### PROMPT
From the line containing "## 7. E52Y and E70D" to the line containing "## 9. E52Q and V59F" in the entries below, reproduce every line exactly, ends included. Nothing else belongs in the copy, and no pictures.

(Dataset records)
.....
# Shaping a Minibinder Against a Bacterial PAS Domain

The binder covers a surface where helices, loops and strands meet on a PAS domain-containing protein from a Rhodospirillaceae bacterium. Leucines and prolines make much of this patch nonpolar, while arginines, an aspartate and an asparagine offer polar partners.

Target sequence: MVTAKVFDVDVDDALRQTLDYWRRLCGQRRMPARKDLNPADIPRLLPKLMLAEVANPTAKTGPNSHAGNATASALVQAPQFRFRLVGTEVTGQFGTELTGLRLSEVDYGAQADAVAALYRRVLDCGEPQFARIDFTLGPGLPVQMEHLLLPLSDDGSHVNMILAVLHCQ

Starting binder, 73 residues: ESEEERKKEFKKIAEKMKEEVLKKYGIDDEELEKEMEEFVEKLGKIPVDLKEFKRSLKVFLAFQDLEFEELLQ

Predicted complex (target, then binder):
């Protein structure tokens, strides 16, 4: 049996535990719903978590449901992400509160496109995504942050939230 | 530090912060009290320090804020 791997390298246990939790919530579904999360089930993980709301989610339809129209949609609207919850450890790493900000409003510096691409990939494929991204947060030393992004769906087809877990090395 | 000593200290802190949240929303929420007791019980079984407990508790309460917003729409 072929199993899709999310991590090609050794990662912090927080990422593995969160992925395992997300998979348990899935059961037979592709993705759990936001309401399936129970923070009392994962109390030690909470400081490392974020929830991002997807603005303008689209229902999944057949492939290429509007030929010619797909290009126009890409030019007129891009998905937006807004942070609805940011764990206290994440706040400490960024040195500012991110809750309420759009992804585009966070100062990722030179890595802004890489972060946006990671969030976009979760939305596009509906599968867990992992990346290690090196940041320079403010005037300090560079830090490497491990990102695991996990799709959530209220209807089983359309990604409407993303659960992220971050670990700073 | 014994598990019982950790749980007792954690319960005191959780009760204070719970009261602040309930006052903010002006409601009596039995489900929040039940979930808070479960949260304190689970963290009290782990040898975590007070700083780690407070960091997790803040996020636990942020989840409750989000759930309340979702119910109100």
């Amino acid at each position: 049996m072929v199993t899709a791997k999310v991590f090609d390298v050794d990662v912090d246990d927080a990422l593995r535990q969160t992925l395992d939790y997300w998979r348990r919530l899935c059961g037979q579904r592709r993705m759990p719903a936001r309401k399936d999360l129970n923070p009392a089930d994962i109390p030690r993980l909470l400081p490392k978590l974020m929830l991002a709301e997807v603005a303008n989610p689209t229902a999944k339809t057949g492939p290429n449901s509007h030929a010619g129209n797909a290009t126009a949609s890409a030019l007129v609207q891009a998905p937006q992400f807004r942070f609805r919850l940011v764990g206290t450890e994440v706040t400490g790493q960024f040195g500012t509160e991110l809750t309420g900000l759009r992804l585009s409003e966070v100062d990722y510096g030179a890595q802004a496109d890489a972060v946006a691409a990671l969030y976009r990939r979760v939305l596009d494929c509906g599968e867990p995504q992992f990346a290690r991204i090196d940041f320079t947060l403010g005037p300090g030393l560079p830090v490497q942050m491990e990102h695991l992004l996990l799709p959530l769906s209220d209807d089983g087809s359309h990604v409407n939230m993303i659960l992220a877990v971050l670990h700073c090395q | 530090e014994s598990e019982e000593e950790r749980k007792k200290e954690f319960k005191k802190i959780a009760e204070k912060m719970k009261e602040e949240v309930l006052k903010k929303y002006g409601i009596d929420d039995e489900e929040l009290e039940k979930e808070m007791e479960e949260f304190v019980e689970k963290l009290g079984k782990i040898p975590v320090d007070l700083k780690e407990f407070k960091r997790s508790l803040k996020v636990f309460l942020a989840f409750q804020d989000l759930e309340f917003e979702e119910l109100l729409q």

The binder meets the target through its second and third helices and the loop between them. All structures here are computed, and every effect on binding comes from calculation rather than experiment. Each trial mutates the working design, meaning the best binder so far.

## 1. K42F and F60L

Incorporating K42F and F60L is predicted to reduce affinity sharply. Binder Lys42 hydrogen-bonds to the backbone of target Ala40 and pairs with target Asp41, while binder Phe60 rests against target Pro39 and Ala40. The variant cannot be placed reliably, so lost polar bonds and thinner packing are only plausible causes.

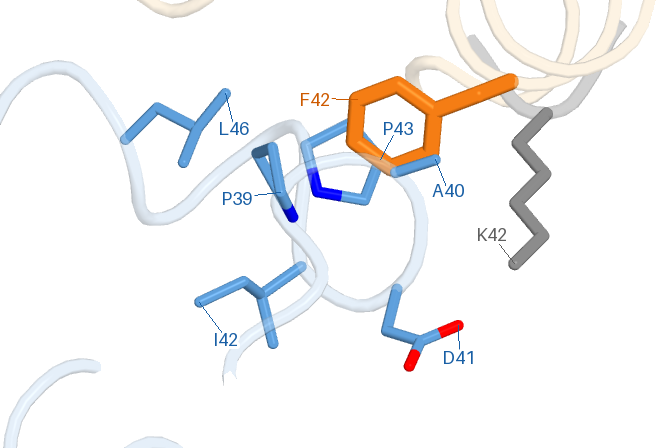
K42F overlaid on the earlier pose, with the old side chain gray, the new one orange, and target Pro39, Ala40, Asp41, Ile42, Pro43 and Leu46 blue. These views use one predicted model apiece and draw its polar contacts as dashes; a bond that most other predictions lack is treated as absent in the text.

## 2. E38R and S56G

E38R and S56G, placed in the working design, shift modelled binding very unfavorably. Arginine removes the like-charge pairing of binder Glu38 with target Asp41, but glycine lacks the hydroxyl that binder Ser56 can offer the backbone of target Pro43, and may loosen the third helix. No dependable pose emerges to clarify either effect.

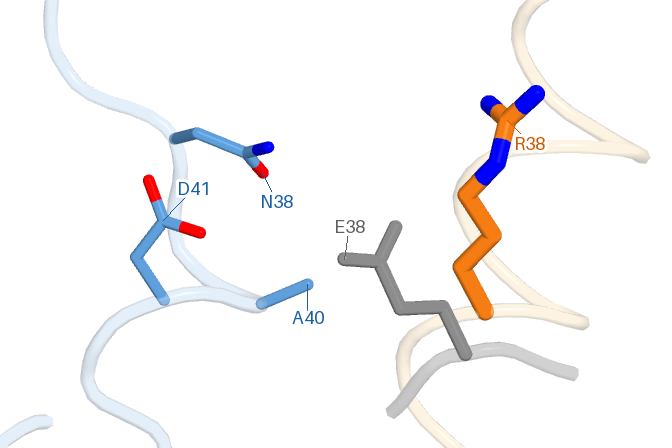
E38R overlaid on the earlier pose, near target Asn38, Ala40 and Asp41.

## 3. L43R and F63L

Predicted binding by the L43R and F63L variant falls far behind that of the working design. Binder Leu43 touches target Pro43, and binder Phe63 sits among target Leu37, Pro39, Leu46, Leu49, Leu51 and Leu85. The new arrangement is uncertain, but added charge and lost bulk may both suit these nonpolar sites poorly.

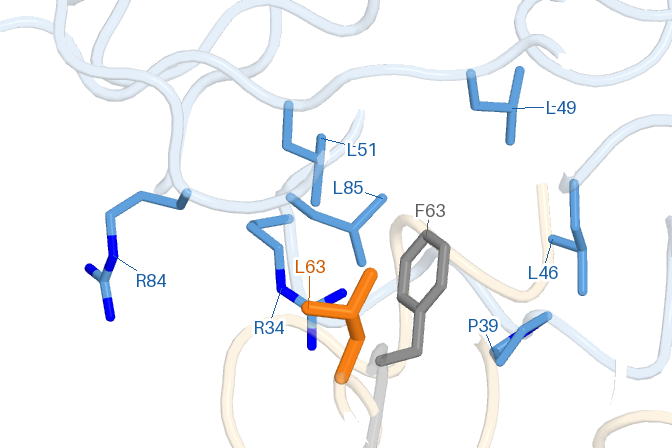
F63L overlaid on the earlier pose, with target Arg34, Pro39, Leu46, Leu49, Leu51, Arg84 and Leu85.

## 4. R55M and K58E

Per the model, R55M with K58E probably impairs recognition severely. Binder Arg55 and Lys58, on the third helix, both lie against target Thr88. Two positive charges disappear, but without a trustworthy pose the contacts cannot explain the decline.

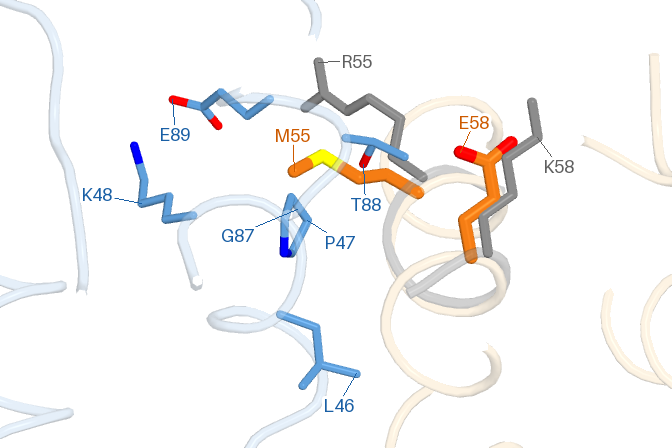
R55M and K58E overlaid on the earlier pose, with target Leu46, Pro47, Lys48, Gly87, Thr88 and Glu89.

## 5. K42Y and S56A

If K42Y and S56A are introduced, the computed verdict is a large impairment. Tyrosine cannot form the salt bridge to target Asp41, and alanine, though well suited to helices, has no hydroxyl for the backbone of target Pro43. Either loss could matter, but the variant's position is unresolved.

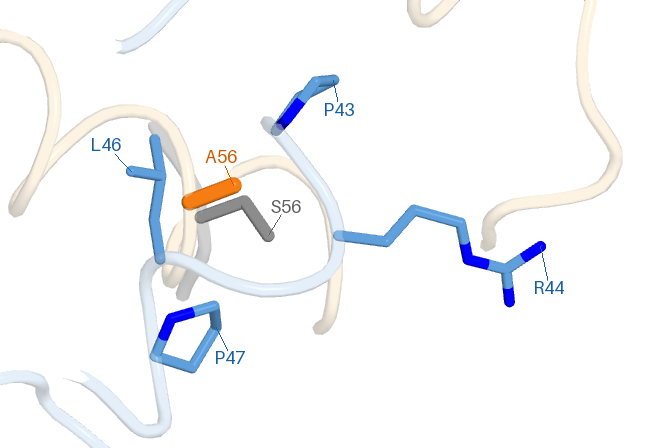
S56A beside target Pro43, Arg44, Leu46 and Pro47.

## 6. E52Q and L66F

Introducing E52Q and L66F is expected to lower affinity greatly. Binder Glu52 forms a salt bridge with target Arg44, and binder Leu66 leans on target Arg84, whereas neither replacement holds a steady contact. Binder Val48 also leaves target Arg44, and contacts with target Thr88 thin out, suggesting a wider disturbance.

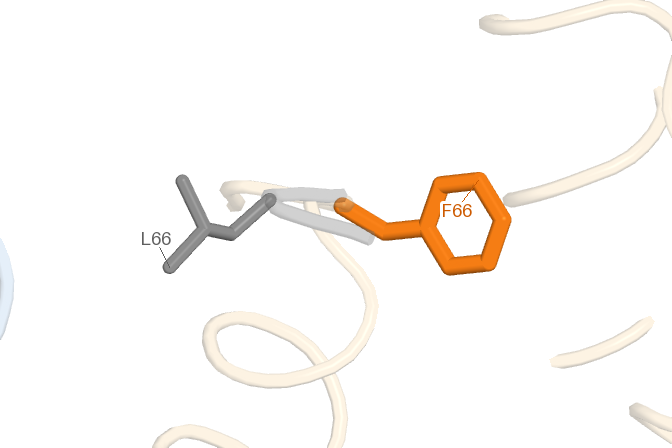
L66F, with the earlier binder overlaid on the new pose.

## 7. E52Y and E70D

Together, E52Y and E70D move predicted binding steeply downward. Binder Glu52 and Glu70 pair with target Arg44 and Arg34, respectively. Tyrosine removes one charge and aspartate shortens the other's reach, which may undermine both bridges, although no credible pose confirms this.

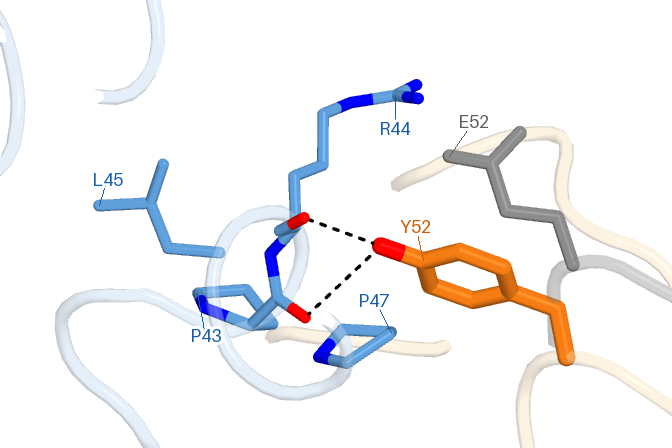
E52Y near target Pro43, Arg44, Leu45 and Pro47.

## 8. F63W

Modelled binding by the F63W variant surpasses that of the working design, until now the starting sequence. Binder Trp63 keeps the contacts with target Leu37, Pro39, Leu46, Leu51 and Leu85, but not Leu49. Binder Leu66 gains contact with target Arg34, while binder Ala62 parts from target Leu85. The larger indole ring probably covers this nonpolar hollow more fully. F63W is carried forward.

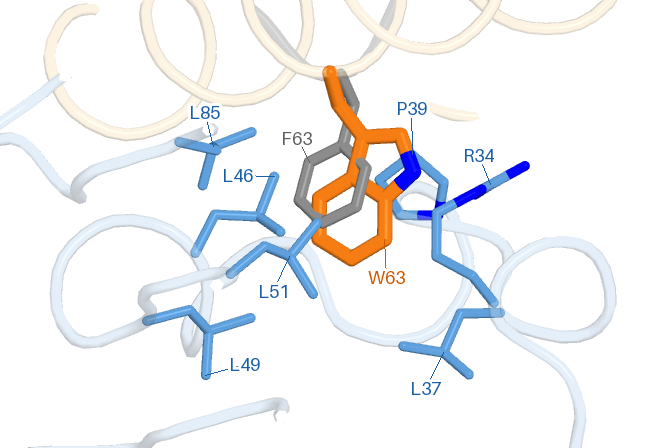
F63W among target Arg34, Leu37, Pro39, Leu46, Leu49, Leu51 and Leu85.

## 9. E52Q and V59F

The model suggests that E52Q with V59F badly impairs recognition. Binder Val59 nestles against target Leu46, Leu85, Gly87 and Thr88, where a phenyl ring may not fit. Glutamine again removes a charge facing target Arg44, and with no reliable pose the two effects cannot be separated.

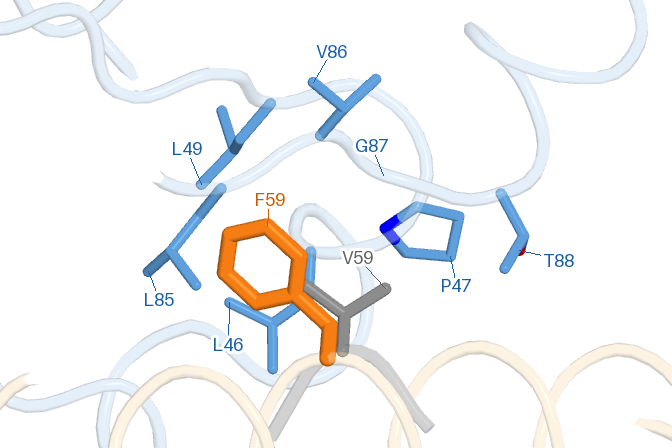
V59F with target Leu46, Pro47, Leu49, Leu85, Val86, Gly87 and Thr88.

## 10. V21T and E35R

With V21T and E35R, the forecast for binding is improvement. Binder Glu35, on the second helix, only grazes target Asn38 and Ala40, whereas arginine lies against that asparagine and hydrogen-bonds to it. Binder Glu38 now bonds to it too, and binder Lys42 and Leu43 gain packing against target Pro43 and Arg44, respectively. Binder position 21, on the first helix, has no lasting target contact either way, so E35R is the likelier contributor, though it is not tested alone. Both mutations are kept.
.....
### SOLUTION FOR THIS PROBLEM
## 7. E52Y and E70D

Together, E52Y and E70D move predicted binding steeply downward. Binder Glu52 and Glu70 pair with target Arg44 and Arg34, respectively. Tyrosine removes one charge and aspartate shortens the other's reach, which may undermine both bridges, although no credible pose confirms this.

E52Y near target Pro43, Arg44, Leu45 and Pro47.

## 8. F63W

Modelled binding by the F63W variant surpasses that of the working design, until now the starting sequence. Binder Trp63 keeps the contacts with target Leu37, Pro39, Leu46, Leu51 and Leu85, but not Leu49. Binder Leu66 gains contact with target Arg34, while binder Ala62 parts from target Leu85. The larger indole ring probably covers this nonpolar hollow more fully. F63W is carried forward.

F63W among target Arg34, Leu37, Pro39, Leu46, Leu49, Leu51 and Leu85.

## 9. E52Q and V59F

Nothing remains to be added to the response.